▸ MATERIAL PROVIDED:
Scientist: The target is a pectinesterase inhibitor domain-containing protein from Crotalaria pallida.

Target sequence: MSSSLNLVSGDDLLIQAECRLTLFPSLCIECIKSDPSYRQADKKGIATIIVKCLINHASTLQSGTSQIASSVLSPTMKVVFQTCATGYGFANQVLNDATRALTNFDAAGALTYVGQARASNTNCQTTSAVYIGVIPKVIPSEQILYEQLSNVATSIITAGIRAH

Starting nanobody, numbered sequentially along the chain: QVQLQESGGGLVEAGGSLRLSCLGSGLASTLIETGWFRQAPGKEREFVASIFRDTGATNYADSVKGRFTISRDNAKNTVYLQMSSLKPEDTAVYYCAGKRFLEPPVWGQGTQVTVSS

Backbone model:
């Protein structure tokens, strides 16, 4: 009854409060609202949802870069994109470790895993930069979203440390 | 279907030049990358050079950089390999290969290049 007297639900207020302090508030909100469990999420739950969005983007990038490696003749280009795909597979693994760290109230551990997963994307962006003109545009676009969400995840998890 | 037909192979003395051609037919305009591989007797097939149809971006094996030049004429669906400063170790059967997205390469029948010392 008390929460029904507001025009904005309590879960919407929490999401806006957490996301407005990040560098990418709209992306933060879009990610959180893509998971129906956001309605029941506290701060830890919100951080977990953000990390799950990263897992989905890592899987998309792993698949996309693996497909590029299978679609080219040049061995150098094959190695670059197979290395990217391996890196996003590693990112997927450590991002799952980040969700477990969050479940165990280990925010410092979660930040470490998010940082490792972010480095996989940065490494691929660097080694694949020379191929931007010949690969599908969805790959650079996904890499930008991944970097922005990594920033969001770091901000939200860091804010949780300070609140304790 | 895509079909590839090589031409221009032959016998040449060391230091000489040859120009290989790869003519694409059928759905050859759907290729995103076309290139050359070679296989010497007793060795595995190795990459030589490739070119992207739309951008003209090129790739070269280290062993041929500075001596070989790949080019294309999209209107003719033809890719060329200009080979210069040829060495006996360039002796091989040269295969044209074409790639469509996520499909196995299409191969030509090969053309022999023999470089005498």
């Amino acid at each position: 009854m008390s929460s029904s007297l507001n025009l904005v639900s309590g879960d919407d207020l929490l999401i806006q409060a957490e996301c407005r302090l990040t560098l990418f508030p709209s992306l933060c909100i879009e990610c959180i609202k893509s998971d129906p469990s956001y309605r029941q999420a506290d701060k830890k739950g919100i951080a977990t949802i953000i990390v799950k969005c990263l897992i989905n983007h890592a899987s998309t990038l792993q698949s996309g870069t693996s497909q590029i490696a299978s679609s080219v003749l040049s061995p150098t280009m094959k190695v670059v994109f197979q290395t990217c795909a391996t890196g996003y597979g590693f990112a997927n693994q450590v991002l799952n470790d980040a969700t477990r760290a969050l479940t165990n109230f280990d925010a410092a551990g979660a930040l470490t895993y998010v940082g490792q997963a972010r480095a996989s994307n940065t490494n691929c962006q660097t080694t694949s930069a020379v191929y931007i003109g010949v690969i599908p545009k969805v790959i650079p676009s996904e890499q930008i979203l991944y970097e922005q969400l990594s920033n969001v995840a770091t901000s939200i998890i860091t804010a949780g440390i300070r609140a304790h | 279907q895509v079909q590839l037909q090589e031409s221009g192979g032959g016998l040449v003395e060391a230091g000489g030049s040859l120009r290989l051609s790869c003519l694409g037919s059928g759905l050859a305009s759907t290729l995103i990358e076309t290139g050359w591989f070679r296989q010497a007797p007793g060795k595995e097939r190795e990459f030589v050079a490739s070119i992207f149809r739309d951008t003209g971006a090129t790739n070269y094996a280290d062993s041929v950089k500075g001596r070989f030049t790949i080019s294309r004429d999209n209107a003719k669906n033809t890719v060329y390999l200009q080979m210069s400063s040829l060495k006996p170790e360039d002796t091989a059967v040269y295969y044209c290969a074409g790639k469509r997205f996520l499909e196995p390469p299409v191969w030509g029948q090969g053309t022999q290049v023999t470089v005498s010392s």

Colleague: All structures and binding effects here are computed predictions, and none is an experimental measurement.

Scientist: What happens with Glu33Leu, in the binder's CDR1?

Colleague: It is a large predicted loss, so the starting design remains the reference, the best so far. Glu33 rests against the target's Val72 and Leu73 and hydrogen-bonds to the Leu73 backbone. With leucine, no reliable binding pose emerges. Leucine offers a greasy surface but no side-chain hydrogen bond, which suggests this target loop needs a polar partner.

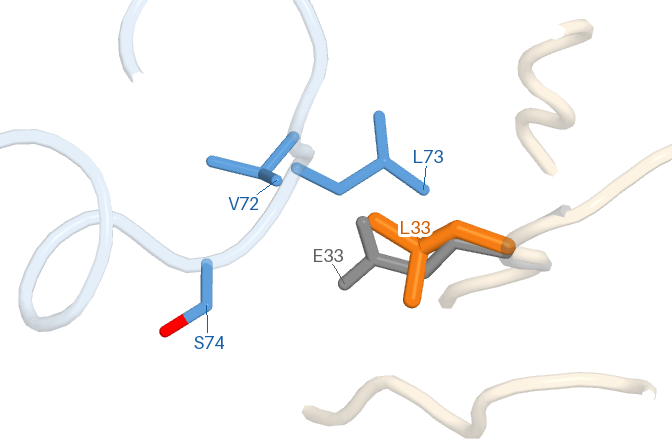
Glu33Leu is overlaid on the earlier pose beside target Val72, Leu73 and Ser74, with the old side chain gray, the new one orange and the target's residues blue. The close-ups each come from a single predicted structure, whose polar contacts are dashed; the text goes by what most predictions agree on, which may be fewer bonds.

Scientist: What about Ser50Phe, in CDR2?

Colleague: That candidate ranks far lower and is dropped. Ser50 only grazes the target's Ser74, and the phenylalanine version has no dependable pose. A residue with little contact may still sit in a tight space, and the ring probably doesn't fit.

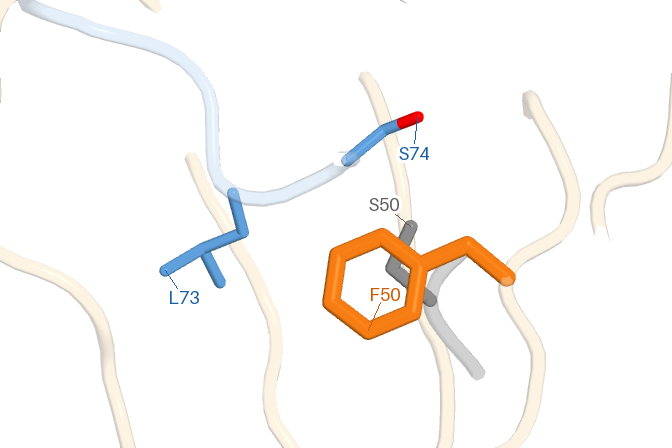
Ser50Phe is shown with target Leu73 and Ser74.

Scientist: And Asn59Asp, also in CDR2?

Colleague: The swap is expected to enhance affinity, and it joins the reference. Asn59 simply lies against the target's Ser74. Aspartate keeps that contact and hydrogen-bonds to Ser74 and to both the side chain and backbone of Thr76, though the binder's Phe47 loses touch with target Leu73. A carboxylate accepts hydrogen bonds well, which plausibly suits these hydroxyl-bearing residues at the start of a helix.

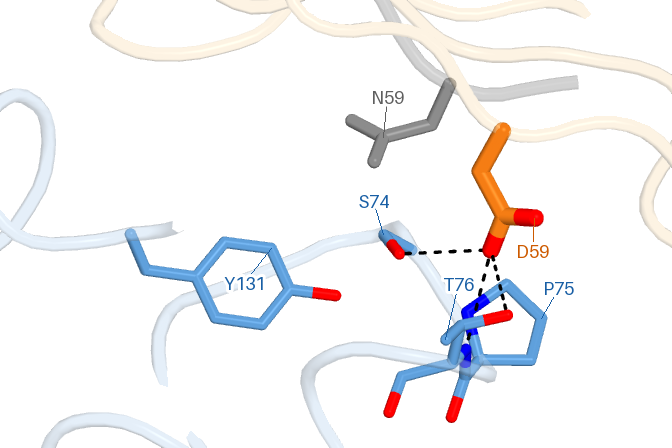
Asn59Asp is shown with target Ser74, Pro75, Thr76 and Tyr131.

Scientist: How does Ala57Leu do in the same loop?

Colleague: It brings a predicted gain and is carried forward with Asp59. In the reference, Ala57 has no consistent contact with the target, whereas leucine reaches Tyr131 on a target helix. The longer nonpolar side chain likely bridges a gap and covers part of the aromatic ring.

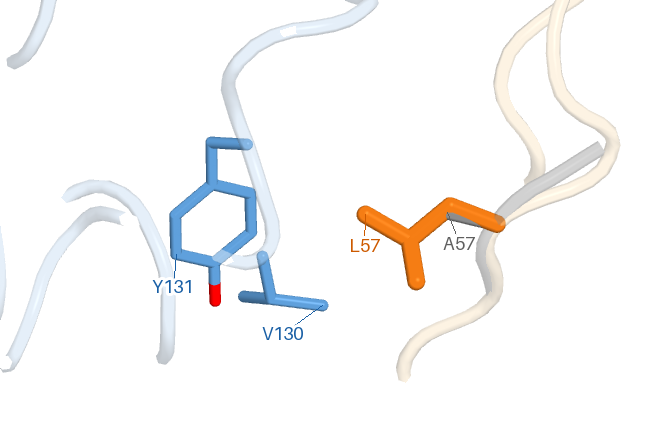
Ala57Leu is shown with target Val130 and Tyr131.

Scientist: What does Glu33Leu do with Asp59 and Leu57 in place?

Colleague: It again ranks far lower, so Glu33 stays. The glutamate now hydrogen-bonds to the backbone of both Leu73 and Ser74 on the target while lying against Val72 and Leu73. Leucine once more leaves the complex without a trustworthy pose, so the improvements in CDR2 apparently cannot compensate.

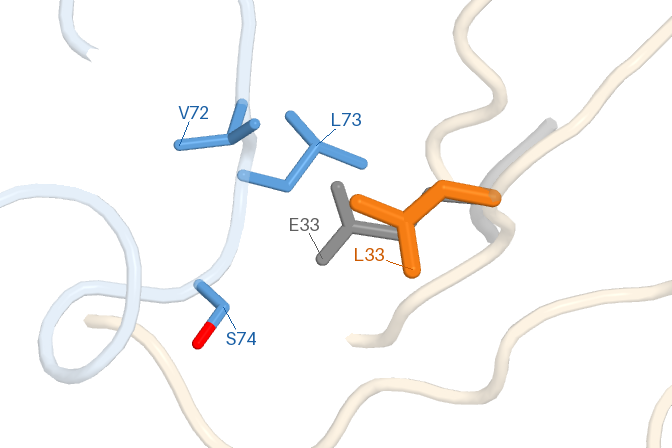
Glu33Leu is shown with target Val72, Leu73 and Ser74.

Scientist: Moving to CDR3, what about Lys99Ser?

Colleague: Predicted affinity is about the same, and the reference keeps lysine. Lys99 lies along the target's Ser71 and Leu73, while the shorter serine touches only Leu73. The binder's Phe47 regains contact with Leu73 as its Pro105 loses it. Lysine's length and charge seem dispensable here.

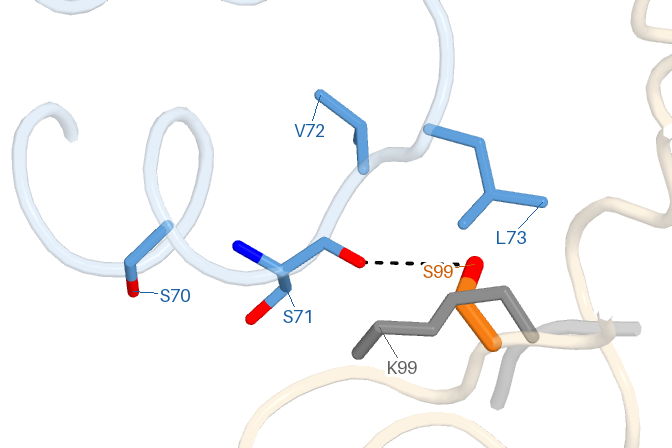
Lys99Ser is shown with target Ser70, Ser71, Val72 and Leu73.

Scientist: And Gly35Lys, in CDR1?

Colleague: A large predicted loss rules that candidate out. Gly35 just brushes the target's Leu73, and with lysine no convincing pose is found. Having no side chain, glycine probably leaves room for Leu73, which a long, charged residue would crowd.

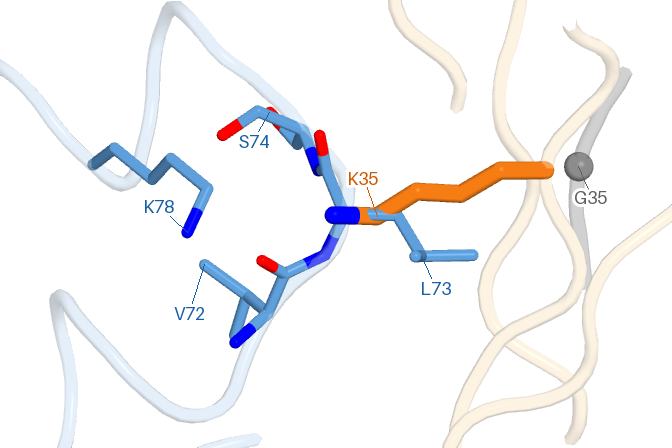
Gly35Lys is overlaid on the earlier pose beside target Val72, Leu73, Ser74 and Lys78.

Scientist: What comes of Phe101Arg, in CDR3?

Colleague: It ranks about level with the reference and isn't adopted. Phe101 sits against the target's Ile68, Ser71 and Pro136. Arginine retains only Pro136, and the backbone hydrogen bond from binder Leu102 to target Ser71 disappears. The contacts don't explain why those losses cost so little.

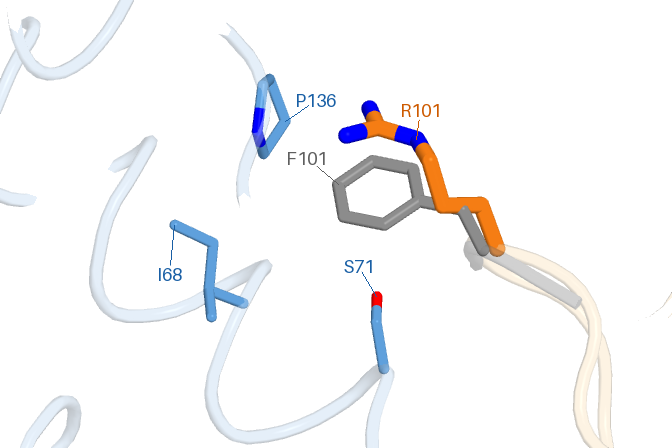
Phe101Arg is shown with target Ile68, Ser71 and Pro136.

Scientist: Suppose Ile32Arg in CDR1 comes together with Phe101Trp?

▸ TASK REQUIREMENTS:
What you return should match the material line for line, with the images removed.

▸ REPLY TO THE TASK:
Scientist: The target is a pectinesterase inhibitor domain-containing protein from Crotalaria pallida.

Target sequence: MSSSLNLVSGDDLLIQAECRLTLFPSLCIECIKSDPSYRQADKKGIATIIVKCLINHASTLQSGTSQIASSVLSPTMKVVFQTCATGYGFANQVLNDATRALTNFDAAGALTYVGQARASNTNCQTTSAVYIGVIPKVIPSEQILYEQLSNVATSIITAGIRAH

Starting nanobody, numbered sequentially along the chain: QVQLQESGGGLVEAGGSLRLSCLGSGLASTLIETGWFRQAPGKEREFVASIFRDTGATNYADSVKGRFTISRDNAKNTVYLQMSSLKPEDTAVYYCAGKRFLEPPVWGQGTQVTVSS

Backbone model:
């Protein structure tokens, strides 16, 4: 009854409060609202949802870069994109470790895993930069979203440390 | 279907030049990358050079950089390999290969290049 007297639900207020302090508030909100469990999420739950969005983007990038490696003749280009795909597979693994760290109230551990997963994307962006003109545009676009969400995840998890 | 037909192979003395051609037919305009591989007797097939149809971006094996030049004429669906400063170790059967997205390469029948010392 008390929460029904507001025009904005309590879960919407929490999401806006957490996301407005990040560098990418709209992306933060879009990610959180893509998971129906956001309605029941506290701060830890919100951080977990953000990390799950990263897992989905890592899987998309792993698949996309693996497909590029299978679609080219040049061995150098094959190695670059197979290395990217391996890196996003590693990112997927450590991002799952980040969700477990969050479940165990280990925010410092979660930040470490998010940082490792972010480095996989940065490494691929660097080694694949020379191929931007010949690969599908969805790959650079996904890499930008991944970097922005990594920033969001770091901000939200860091804010949780300070609140304790 | 895509079909590839090589031409221009032959016998040449060391230091000489040859120009290989790869003519694409059928759905050859759907290729995103076309290139050359070679296989010497007793060795595995190795990459030589490739070119992207739309951008003209090129790739070269280290062993041929500075001596070989790949080019294309999209209107003719033809890719060329200009080979210069040829060495006996360039002796091989040269295969044209074409790639469509996520499909196995299409191969030509090969053309022999023999470089005498």
């Amino acid at each position: 009854m008390s929460s029904s007297l507001n025009l904005v639900s309590g879960d919407d207020l929490l999401i806006q409060a957490e996301c407005r302090l990040t560098l990418f508030p709209s992306l933060c909100i879009e990610c959180i609202k893509s998971d129906p469990s956001y309605r029941q999420a506290d701060k830890k739950g919100i951080a977990t949802i953000i990390v799950k969005c990263l897992i989905n983007h890592a899987s998309t990038l792993q698949s996309g870069t693996s497909q590029i490696a299978s679609s080219v003749l040049s061995p150098t280009m094959k190695v670059v994109f197979q290395t990217c795909a391996t890196g996003y597979g590693f990112a997927n693994q450590v991002l799952n470790d980040a969700t477990r760290a969050l479940t165990n109230f280990d925010a410092a551990g979660a930040l470490t895993y998010v940082g490792q997963a972010r480095a996989s994307n940065t490494n691929c962006q660097t080694t694949s930069a020379v191929y931007i003109g010949v690969i599908p545009k969805v790959i650079p676009s996904e890499q930008i979203l991944y970097e922005q969400l990594s920033n969001v995840a770091t901000s939200i998890i860091t804010a949780g440390i300070r609140a304790h | 279907q895509v079909q590839l037909q090589e031409s221009g192979g032959g016998l040449v003395e060391a230091g000489g030049s040859l120009r290989l051609s790869c003519l694409g037919s059928g759905l050859a305009s759907t290729l995103i990358e076309t290139g050359w591989f070679r296989q010497a007797p007793g060795k595995e097939r190795e990459f030589v050079a490739s070119i992207f149809r739309d951008t003209g971006a090129t790739n070269y094996a280290d062993s041929v950089k500075g001596r070989f030049t790949i080019s294309r004429d999209n209107a003719k669906n033809t890719v060329y390999l200009q080979m210069s400063s040829l060495k006996p170790e360039d002796t091989a059967v040269y295969y044209c290969a074409g790639k469509r997205f996520l499909e196995p390469p299409v191969w030509g029948q090969g053309t022999q290049v023999t470089v005498s010392s």

Colleague: All structures and binding effects here are computed predictions, and none is an experimental measurement.

Scientist: What happens with Glu33Leu, in the binder's CDR1?

Colleague: It is a large predicted loss, so the starting design remains the reference, the best so far. Glu33 rests against the target's Val72 and Leu73 and hydrogen-bonds to the Leu73 backbone. With leucine, no reliable binding pose emerges. Leucine offers a greasy surface but no side-chain hydrogen bond, which suggests this target loop needs a polar partner.

Glu33Leu is overlaid on the earlier pose beside target Val72, Leu73 and Ser74, with the old side chain gray, the new one orange and the target's residues blue. The close-ups each come from a single predicted structure, whose polar contacts are dashed; the text goes by what most predictions agree on, which may be fewer bonds.

Scientist: What about Ser50Phe, in CDR2?

Colleague: That candidate ranks far lower and is dropped. Ser50 only grazes the target's Ser74, and the phenylalanine version has no dependable pose. A residue with little contact may still sit in a tight space, and the ring probably doesn't fit.

Ser50Phe is shown with target Leu73 and Ser74.

Scientist: And Asn59Asp, also in CDR2?

Colleague: The swap is expected to enhance affinity, and it joins the reference. Asn59 simply lies against the target's Ser74. Aspartate keeps that contact and hydrogen-bonds to Ser74 and to both the side chain and backbone of Thr76, though the binder's Phe47 loses touch with target Leu73. A carboxylate accepts hydrogen bonds well, which plausibly suits these hydroxyl-bearing residues at the start of a helix.

Asn59Asp is shown with target Ser74, Pro75, Thr76 and Tyr131.

Scientist: How does Ala57Leu do in the same loop?

Colleague: It brings a predicted gain and is carried forward with Asp59. In the reference, Ala57 has no consistent contact with the target, whereas leucine reaches Tyr131 on a target helix. The longer nonpolar side chain likely bridges a gap and covers part of the aromatic ring.

Ala57Leu is shown with target Val130 and Tyr131.

Scientist: What does Glu33Leu do with Asp59 and Leu57 in place?

Colleague: It again ranks far lower, so Glu33 stays. The glutamate now hydrogen-bonds to the backbone of both Leu73 and Ser74 on the target while lying against Val72 and Leu73. Leucine once more leaves the complex without a trustworthy pose, so the improvements in CDR2 apparently cannot compensate.

Glu33Leu is shown with target Val72, Leu73 and Ser74.

Scientist: Moving to CDR3, what about Lys99Ser?

Colleague: Predicted affinity is about the same, and the reference keeps lysine. Lys99 lies along the target's Ser71 and Leu73, while the shorter serine touches only Leu73. The binder's Phe47 regains contact with Leu73 as its Pro105 loses it. Lysine's length and charge seem dispensable here.

Lys99Ser is shown with target Ser70, Ser71, Val72 and Leu73.

Scientist: And Gly35Lys, in CDR1?

Colleague: A large predicted loss rules that candidate out. Gly35 just brushes the target's Leu73, and with lysine no convincing pose is found. Having no side chain, glycine probably leaves room for Leu73, which a long, charged residue would crowd.

Gly35Lys is overlaid on the earlier pose beside target Val72, Leu73, Ser74 and Lys78.

Scientist: What comes of Phe101Arg, in CDR3?

Colleague: It ranks about level with the reference and isn't adopted. Phe101 sits against the target's Ile68, Ser71 and Pro136. Arginine retains only Pro136, and the backbone hydrogen bond from binder Leu102 to target Ser71 disappears. The contacts don't explain why those losses cost so little.

Phe101Arg is shown with target Ile68, Ser71 and Pro136.

Scientist: Suppose Ile32Arg in CDR1 comes together with Phe101Trp?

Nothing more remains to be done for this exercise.